### What is required
Look through the records and copy every line in which "Repeated" appears.

[Items from a data source]
══════════

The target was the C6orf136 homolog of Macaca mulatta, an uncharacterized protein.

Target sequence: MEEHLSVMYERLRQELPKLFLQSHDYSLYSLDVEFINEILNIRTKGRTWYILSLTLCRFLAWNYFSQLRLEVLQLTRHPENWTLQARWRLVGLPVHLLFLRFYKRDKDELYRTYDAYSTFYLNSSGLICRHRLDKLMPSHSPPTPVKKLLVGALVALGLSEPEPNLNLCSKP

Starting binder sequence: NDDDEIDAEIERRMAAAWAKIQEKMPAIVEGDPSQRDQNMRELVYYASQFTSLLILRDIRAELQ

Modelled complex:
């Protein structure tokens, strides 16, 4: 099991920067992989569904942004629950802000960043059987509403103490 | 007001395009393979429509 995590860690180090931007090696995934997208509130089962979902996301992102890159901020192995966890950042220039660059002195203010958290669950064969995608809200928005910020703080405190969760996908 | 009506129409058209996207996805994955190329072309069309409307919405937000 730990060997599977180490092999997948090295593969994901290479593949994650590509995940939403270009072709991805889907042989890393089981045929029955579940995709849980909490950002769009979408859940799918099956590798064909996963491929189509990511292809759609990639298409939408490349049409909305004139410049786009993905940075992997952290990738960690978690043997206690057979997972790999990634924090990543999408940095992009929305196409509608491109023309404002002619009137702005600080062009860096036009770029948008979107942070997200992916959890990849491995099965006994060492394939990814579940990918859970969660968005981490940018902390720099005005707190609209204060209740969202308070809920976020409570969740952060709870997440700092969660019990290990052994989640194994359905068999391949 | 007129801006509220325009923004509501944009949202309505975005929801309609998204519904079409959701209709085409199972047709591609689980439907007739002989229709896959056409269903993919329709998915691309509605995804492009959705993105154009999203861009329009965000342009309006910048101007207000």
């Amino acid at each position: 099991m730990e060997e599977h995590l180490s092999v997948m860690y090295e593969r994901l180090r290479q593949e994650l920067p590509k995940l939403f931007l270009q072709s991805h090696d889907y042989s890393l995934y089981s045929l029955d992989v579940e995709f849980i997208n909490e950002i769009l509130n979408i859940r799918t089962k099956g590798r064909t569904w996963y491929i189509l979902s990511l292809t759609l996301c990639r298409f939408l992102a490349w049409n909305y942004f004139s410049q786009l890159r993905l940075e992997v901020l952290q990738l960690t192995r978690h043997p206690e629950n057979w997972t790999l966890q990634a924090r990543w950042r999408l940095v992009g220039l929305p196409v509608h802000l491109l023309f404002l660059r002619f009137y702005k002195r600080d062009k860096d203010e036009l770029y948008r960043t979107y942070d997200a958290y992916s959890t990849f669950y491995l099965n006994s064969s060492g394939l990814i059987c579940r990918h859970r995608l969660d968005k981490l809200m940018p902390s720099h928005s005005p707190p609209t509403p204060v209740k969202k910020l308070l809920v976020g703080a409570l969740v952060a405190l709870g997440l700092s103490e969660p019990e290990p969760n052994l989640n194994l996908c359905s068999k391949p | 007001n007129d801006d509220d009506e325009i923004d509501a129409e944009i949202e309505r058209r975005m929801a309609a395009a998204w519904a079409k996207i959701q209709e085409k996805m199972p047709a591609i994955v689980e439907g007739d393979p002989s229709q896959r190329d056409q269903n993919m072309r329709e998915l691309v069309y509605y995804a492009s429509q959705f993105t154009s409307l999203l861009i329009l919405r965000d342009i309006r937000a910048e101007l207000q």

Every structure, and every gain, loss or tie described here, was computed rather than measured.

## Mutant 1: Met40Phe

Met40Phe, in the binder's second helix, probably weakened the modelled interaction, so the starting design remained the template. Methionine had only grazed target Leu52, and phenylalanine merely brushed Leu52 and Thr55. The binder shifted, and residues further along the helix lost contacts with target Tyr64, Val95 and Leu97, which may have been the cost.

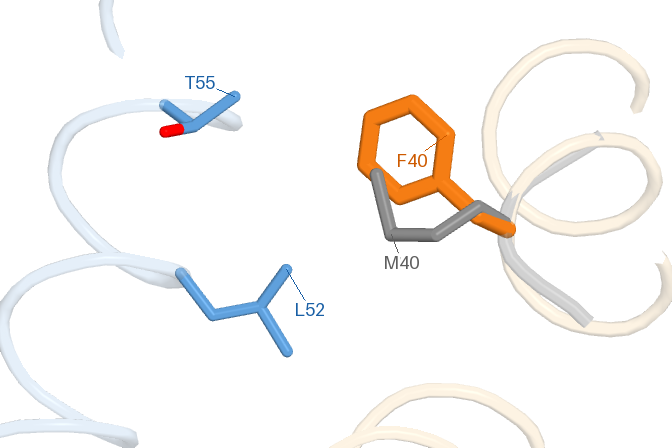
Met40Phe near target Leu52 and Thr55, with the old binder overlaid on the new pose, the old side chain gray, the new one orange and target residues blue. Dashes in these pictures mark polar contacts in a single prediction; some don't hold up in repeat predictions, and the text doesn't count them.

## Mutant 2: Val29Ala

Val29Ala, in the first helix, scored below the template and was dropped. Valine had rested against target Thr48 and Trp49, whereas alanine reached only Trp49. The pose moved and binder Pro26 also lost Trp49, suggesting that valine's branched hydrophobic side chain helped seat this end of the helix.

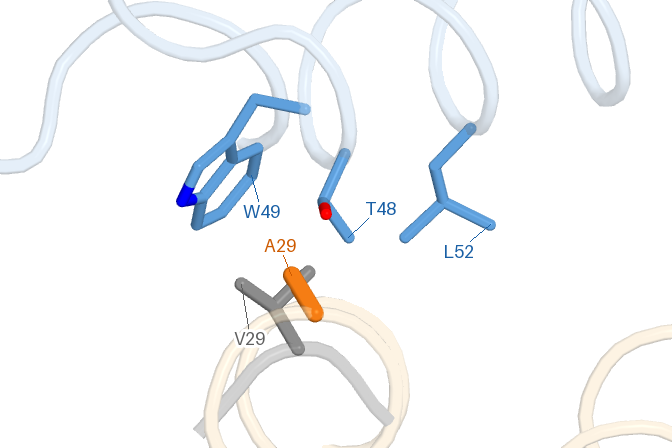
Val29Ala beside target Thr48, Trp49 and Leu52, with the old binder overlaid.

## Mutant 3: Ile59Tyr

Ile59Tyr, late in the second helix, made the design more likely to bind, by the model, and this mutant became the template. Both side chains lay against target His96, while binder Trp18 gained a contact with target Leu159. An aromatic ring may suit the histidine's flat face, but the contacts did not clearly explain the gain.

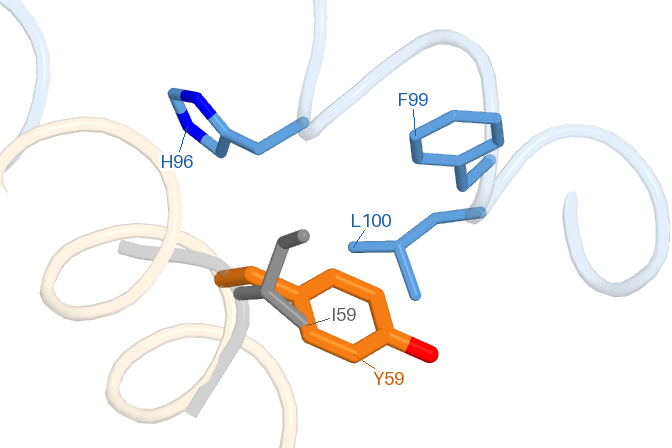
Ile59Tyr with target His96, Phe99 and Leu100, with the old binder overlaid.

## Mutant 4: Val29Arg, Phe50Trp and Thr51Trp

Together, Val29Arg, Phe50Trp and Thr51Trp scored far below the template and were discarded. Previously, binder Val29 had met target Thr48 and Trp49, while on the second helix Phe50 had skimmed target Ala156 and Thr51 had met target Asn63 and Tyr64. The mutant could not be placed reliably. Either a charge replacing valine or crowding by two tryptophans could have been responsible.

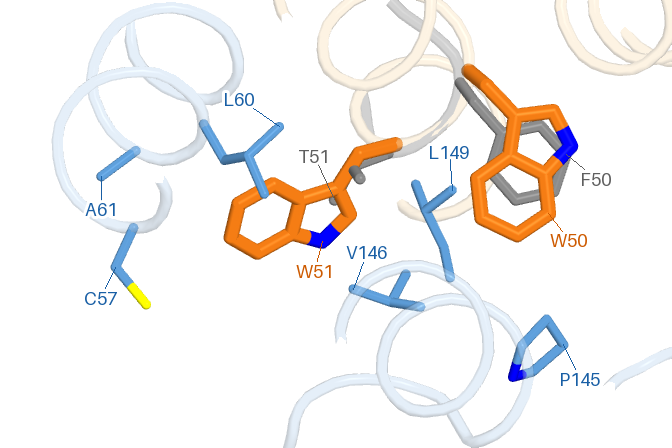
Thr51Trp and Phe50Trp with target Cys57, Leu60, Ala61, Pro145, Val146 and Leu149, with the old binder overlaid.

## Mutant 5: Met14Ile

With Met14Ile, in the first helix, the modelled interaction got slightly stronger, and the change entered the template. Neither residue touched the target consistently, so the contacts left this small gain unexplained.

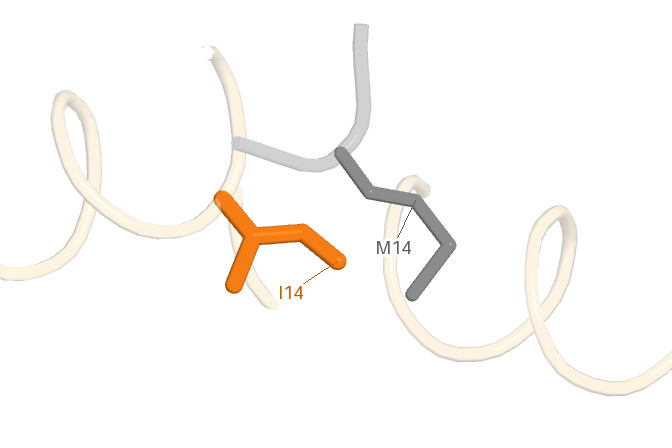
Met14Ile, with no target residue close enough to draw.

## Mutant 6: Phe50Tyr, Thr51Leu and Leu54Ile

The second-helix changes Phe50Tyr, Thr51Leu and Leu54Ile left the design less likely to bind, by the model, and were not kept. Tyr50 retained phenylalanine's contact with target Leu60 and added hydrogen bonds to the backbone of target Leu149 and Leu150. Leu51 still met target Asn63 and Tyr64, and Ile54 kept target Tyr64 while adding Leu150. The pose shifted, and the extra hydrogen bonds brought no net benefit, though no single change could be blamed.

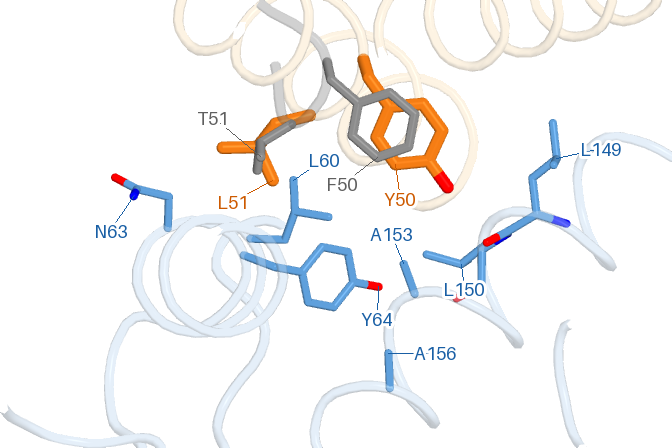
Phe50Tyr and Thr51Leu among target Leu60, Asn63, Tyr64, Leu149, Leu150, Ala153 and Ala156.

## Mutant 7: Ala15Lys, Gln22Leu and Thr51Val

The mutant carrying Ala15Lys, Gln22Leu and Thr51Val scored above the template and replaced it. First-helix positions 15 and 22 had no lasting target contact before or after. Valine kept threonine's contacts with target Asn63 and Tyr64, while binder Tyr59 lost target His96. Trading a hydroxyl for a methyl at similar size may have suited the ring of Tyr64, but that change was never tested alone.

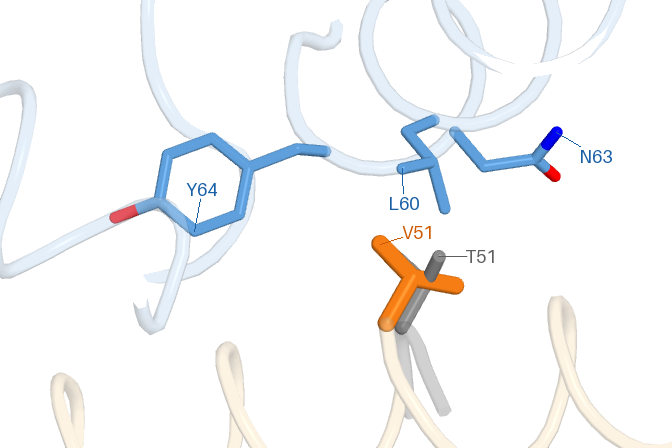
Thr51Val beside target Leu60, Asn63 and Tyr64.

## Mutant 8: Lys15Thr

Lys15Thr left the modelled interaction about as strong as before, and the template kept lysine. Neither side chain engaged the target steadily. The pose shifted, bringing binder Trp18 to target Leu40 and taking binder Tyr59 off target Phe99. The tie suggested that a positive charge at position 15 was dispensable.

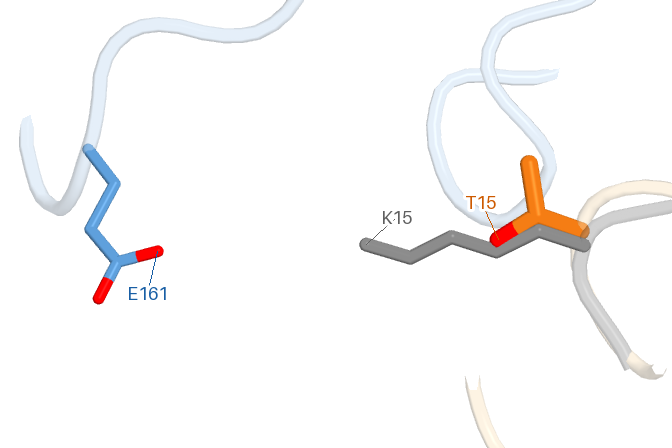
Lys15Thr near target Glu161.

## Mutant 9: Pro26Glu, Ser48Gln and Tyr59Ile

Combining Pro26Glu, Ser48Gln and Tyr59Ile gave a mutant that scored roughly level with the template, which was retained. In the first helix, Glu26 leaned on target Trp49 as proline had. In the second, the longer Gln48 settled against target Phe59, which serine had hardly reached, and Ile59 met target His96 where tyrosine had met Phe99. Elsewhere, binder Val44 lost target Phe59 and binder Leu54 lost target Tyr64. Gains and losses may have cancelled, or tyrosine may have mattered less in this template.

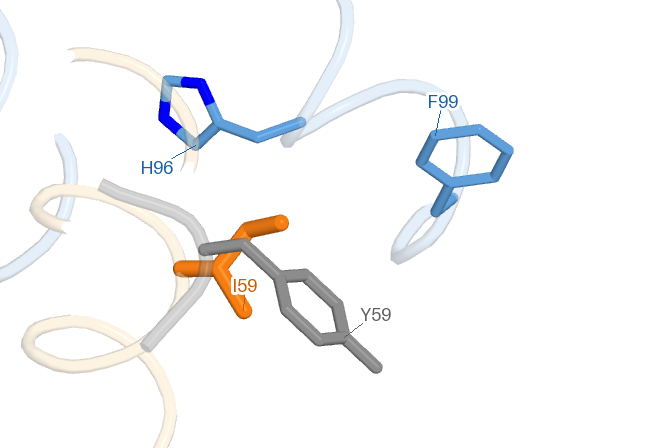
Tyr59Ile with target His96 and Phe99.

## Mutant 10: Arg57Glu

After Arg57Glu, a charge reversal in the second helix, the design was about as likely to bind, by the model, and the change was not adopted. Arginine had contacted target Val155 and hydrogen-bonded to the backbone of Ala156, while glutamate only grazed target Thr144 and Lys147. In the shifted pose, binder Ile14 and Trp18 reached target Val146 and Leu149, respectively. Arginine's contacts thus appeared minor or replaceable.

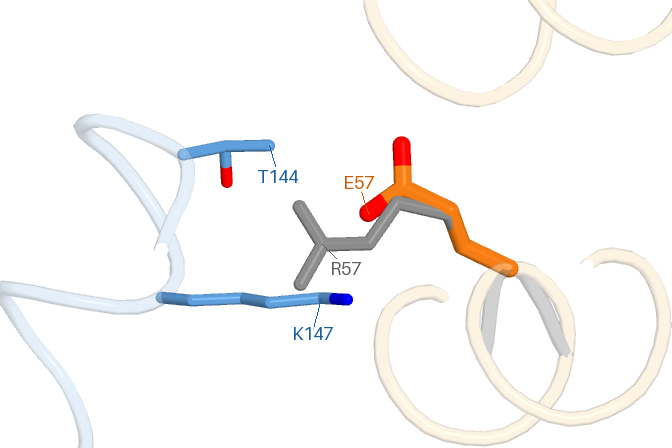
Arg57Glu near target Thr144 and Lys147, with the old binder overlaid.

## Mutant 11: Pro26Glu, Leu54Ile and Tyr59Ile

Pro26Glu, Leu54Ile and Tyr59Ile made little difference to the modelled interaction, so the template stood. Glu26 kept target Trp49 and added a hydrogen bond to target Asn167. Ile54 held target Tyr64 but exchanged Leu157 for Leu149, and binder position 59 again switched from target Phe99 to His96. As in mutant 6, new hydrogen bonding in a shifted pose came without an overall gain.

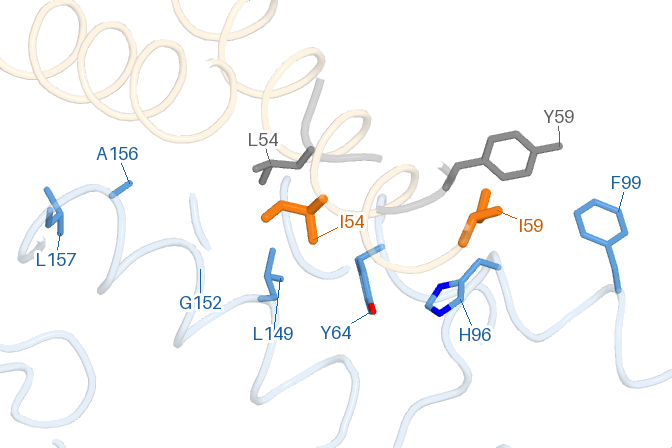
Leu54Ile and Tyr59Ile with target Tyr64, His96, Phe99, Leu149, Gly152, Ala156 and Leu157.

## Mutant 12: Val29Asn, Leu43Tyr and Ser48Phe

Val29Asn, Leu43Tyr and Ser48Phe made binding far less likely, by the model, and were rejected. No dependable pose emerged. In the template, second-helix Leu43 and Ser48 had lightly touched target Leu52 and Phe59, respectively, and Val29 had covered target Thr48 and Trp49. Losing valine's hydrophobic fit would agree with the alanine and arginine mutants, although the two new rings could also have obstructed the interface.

══════════

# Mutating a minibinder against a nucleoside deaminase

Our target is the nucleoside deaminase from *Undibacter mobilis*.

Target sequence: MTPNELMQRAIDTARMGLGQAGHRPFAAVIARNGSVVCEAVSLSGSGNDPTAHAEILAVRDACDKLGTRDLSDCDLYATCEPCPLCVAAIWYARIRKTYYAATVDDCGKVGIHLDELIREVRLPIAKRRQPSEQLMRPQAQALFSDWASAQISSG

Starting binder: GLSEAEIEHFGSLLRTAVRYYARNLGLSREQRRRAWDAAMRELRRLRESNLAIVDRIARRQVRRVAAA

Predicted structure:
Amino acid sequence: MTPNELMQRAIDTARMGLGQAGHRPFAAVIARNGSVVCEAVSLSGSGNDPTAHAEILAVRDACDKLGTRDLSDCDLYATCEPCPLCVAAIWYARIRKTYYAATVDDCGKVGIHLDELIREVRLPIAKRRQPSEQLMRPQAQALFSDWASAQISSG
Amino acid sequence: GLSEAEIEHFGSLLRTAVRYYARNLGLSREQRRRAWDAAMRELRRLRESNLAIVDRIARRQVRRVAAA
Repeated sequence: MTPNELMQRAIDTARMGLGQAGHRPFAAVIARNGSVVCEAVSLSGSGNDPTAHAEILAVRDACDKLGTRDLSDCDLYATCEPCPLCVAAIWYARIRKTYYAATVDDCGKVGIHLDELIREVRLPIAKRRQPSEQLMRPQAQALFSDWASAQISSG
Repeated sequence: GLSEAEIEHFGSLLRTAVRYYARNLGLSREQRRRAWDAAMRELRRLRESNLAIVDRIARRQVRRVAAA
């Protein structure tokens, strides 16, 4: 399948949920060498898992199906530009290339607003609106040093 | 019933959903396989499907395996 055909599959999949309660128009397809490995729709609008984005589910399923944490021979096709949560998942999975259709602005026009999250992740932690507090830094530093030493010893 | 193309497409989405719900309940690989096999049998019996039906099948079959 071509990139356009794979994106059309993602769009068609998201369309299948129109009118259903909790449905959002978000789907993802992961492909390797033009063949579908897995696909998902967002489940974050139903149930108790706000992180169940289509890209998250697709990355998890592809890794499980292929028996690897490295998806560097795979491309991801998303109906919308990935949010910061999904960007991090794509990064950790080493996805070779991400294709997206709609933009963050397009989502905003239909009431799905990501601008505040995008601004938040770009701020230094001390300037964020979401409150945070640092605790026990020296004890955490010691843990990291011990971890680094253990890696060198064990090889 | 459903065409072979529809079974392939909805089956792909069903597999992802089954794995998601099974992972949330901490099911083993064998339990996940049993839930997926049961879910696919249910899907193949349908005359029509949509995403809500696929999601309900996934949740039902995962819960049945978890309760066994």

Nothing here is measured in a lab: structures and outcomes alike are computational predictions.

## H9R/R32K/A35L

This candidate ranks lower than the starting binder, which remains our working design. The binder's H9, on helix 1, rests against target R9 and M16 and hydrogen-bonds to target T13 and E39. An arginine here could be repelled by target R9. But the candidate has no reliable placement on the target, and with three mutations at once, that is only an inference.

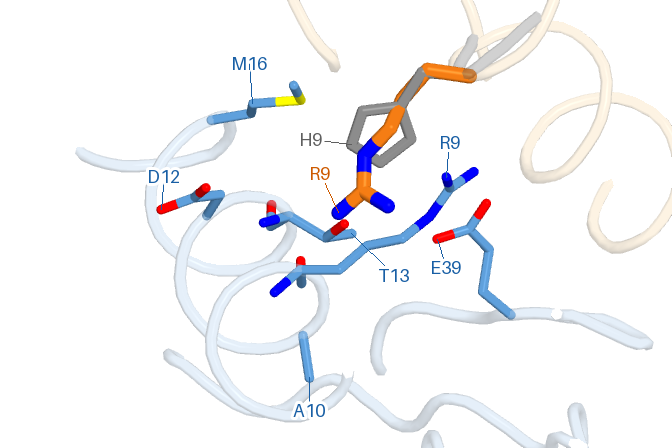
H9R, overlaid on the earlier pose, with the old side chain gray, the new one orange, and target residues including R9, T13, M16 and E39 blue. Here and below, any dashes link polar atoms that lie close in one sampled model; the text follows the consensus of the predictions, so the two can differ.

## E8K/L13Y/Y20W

══════════

### Exercise answer
Repeated sequence: MTPNELMQRAIDTARMGLGQAGHRPFAAVIARNGSVVCEAVSLSGSGNDPTAHAEILAVRDACDKLGTRDLSDCDLYATCEPCPLCVAAIWYARIRKTYYAATVDDCGKVGIHLDELIREVRLPIAKRRQPSEQLMRPQAQALFSDWASAQISSG
Repeated sequence: GLSEAEIEHFGSLLRTAVRYYARNLGLSREQRRRAWDAAMRELRRLRESNLAIVDRIARRQVRRVAAA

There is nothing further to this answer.